# Exercise brief
Hunt through the lines below for the string "residues" and copy each one that has it.

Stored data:
◆ ◆ ◆
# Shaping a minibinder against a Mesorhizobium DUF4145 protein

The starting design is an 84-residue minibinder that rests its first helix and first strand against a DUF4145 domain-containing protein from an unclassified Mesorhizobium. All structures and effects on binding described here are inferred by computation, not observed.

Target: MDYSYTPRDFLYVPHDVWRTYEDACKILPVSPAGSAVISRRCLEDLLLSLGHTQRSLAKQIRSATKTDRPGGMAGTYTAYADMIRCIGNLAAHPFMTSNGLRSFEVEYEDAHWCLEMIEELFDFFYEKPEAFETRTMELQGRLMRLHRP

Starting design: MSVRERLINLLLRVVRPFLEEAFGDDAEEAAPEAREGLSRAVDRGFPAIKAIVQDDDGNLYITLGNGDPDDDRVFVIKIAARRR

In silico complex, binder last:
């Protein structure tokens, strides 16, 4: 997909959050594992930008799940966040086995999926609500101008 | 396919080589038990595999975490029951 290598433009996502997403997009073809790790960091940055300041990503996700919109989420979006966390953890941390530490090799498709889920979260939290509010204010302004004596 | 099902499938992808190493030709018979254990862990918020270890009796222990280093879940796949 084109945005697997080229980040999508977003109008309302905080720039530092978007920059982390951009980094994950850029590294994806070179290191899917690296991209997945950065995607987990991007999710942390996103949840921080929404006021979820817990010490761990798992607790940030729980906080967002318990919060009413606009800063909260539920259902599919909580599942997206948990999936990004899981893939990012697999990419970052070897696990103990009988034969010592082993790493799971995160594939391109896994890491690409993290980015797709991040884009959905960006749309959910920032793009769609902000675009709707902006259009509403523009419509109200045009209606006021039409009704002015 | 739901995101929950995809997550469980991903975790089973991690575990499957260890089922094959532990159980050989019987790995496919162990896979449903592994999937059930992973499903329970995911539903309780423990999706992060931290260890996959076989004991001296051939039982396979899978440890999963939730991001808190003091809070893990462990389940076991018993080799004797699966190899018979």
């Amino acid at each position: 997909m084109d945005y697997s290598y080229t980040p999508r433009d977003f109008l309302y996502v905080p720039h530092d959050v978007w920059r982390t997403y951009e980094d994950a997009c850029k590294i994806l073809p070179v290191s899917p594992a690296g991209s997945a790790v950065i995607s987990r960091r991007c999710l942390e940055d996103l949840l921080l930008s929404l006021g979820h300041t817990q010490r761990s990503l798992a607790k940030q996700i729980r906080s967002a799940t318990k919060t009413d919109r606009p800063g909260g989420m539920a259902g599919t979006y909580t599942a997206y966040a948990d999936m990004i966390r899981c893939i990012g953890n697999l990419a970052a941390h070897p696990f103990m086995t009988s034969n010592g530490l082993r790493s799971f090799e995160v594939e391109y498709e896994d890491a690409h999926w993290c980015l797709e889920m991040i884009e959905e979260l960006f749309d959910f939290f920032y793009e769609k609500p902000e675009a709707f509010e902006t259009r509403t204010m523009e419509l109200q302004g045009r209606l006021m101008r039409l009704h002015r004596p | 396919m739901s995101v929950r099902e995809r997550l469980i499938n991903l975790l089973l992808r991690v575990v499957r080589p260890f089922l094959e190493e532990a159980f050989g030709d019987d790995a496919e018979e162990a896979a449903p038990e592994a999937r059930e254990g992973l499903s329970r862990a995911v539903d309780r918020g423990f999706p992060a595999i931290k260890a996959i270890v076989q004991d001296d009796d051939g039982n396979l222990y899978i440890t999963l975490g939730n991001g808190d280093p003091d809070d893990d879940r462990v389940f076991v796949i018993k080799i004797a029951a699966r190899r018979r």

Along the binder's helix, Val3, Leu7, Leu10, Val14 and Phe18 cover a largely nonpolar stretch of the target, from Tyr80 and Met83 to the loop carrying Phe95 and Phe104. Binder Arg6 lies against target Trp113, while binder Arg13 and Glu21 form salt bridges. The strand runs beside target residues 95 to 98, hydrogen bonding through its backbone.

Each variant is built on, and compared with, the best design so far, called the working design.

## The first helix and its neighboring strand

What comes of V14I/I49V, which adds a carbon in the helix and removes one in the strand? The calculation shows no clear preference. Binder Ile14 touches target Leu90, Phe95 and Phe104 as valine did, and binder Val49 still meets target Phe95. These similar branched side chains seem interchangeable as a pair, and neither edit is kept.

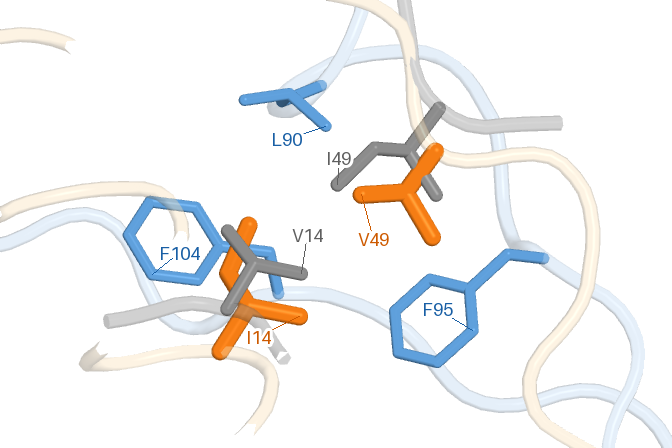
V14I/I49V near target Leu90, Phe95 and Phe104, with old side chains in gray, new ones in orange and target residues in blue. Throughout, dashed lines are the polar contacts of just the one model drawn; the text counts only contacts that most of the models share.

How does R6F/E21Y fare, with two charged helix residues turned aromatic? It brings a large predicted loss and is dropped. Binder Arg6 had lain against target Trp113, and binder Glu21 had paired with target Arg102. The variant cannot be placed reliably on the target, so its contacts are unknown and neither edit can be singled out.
◆ ◆ ◆
# Answer
Along the binder's helix, Val3, Leu7, Leu10, Val14 and Phe18 cover a largely nonpolar stretch of the target, from Tyr80 and Met83 to the loop carrying Phe95 and Phe104. Binder Arg6 lies against target Trp113, while binder Arg13 and Glu21 form salt bridges. The strand runs beside target residues 95 to 98, hydrogen bonding through its backbone.
V14I/I49V near target Leu90, Phe95 and Phe104, with old side chains in gray, new ones in orange and target residues in blue. Throughout, dashed lines are the polar contacts of just the one model drawn; the text counts only contacts that most of the models share.
How does R6F/E21Y fare, with two charged helix residues turned aromatic? It brings a large predicted loss and is dropped. Binder Arg6 had lain against target Trp113, and binder Glu21 had paired with target Arg102. The variant cannot be placed reliably on the target, so its contacts are unknown and neither edit can be singled out.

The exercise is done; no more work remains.